无奈地扶额,成堆的文件夹还在面前摊着,知道老婆心情不好,连迟也就不去撞枪眼,反正手底下的人嘴都严,不怕走漏风声。
与此同时,常烟已经飞快地跑到了茶水间,将正偷懒冲咖啡的赵秘书抓了个正着。
赵秘书今年刚进了秘书部,年纪尚小天真不设防,虽然比起同龄人已经算得上异常谨慎,但在这满是人精的二十一楼里,算是唯一的突破口。
稍烫的咖啡刚进嘴,见到突然闯进的常烟,她差点直接喷出来。
四处观察,发现老板没有同来,赵秘书才放下心,现在公司上下都忙得脚不沾地,她资历少很多事情做不来,才能忙里偷闲来着多一会儿。
“老板娘,你这咋咋呼呼把我吓死了,还以为要被老板抓住呢。

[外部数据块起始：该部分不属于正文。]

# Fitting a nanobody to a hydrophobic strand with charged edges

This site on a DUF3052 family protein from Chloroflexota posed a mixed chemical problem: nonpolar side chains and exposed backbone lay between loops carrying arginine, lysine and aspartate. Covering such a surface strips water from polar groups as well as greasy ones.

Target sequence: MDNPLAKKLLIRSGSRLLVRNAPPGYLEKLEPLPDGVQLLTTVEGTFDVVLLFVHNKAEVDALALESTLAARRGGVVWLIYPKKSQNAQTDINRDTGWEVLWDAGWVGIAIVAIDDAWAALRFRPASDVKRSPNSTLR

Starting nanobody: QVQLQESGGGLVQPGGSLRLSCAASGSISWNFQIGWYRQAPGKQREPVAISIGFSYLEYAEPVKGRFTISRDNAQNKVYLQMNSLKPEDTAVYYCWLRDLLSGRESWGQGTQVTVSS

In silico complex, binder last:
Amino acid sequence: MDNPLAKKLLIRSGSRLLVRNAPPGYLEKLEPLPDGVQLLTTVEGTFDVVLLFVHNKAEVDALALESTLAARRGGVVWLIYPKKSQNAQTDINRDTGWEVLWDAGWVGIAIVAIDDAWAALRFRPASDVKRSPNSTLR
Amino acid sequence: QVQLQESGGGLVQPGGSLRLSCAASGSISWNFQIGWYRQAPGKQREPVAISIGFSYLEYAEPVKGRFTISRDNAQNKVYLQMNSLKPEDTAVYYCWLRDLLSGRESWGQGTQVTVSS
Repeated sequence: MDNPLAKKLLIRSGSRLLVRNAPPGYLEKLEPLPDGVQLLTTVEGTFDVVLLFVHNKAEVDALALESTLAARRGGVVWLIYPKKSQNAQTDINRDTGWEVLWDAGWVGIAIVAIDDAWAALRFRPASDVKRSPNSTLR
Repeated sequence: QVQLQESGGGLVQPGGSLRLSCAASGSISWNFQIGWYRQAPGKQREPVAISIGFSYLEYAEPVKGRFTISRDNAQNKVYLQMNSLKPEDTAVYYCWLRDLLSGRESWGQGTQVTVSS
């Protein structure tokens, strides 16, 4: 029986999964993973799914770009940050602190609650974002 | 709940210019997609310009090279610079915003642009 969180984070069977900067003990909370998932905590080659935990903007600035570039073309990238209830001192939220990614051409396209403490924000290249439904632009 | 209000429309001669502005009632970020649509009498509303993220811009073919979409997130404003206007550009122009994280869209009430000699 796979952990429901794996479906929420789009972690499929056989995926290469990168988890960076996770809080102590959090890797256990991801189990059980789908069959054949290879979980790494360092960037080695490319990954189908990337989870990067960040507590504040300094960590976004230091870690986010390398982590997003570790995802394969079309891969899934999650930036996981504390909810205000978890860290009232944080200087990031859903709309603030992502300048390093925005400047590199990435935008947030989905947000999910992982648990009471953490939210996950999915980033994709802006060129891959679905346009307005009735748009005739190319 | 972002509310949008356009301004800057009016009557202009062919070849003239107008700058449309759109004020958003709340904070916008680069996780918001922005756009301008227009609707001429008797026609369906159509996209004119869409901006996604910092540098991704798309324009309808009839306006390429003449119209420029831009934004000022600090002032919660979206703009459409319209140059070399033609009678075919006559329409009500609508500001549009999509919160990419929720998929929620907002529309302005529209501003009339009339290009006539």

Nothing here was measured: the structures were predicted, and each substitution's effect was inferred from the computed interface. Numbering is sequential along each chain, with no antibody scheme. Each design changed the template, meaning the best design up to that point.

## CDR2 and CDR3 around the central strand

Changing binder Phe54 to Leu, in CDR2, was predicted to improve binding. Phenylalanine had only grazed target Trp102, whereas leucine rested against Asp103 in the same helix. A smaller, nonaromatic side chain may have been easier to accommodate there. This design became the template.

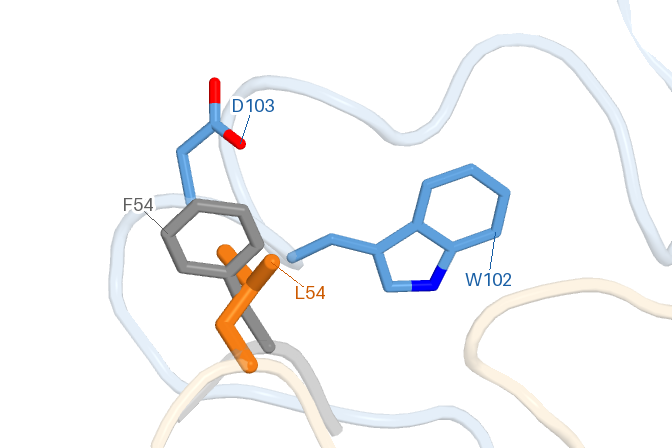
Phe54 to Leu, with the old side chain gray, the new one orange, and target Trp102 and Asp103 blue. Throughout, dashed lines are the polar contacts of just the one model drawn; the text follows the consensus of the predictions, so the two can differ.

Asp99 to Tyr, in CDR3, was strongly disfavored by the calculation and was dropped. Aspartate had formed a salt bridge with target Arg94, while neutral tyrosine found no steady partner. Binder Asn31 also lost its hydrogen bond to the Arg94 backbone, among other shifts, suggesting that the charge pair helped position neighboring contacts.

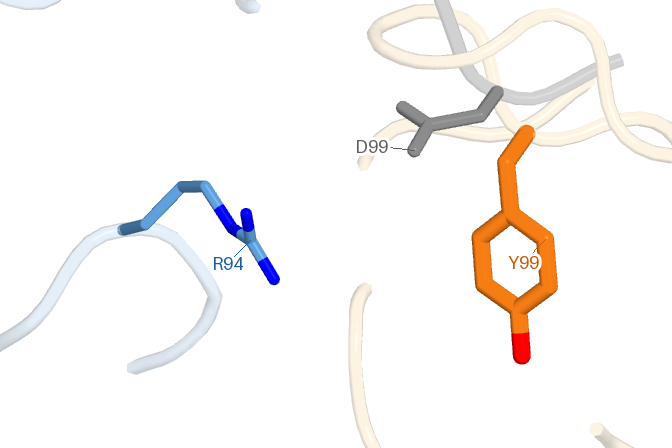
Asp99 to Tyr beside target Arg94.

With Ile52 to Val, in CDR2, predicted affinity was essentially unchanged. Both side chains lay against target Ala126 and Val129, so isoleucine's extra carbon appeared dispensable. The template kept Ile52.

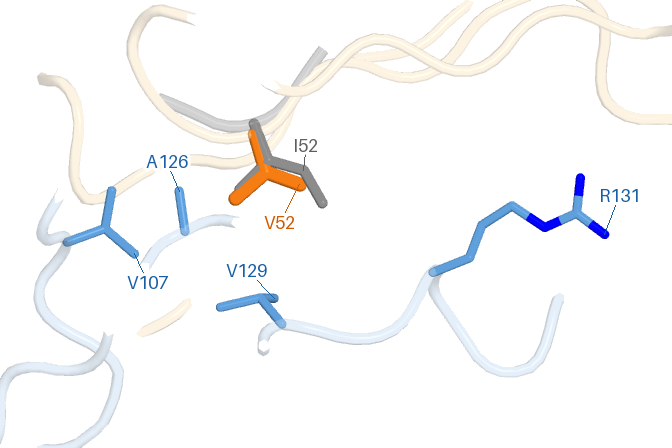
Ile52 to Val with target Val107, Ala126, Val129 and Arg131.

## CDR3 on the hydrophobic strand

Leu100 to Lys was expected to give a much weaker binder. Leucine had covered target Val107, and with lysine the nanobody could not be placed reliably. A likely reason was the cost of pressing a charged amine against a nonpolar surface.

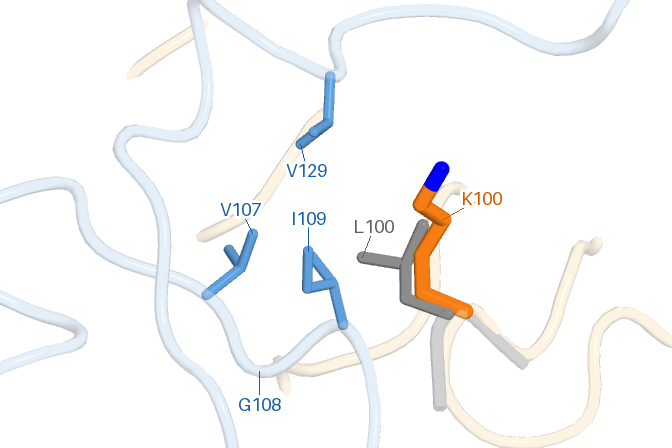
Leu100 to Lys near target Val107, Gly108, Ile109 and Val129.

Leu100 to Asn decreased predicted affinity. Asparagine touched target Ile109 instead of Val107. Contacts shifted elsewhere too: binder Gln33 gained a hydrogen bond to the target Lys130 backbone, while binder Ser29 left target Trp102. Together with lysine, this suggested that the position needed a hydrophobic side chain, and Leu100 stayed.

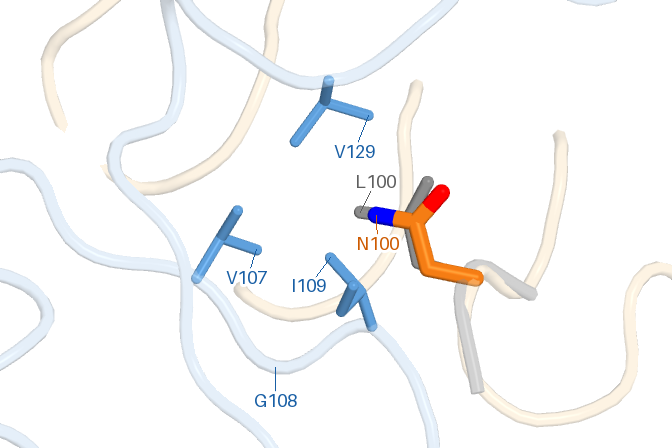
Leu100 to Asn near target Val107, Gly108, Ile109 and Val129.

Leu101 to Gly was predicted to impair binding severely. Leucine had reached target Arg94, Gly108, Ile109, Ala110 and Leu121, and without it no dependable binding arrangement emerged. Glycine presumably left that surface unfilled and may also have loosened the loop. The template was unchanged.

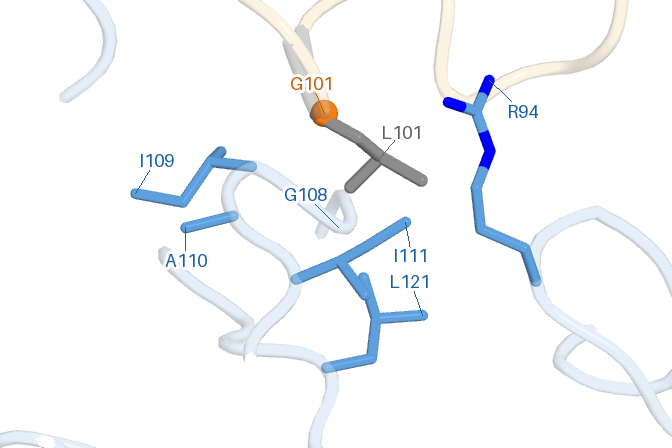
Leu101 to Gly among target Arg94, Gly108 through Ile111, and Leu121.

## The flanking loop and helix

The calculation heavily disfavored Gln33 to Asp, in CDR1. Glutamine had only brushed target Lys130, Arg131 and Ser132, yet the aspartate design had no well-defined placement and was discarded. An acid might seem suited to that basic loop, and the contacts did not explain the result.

”
常烟心思弯弯绕绕,跟着坐在高脚凳上,装出一副难过的模样,“哎,他最近脾气见长,我肯定不敢带着他来祸害你们。”
往常公司各位都有共识,如果说老板是三昧真火,那老板娘就是高压水枪,甭管手底下人犯了什么错,只要常烟在,就可以免于受罚。
只是听这意思,连她的日子现今都不好过了?
赵秘书到底还是个小孩子,脱不了八卦的本性,四处撒着无人,便压低声音凑近道,“怎么,大老板回家还敢给你脸色啊。”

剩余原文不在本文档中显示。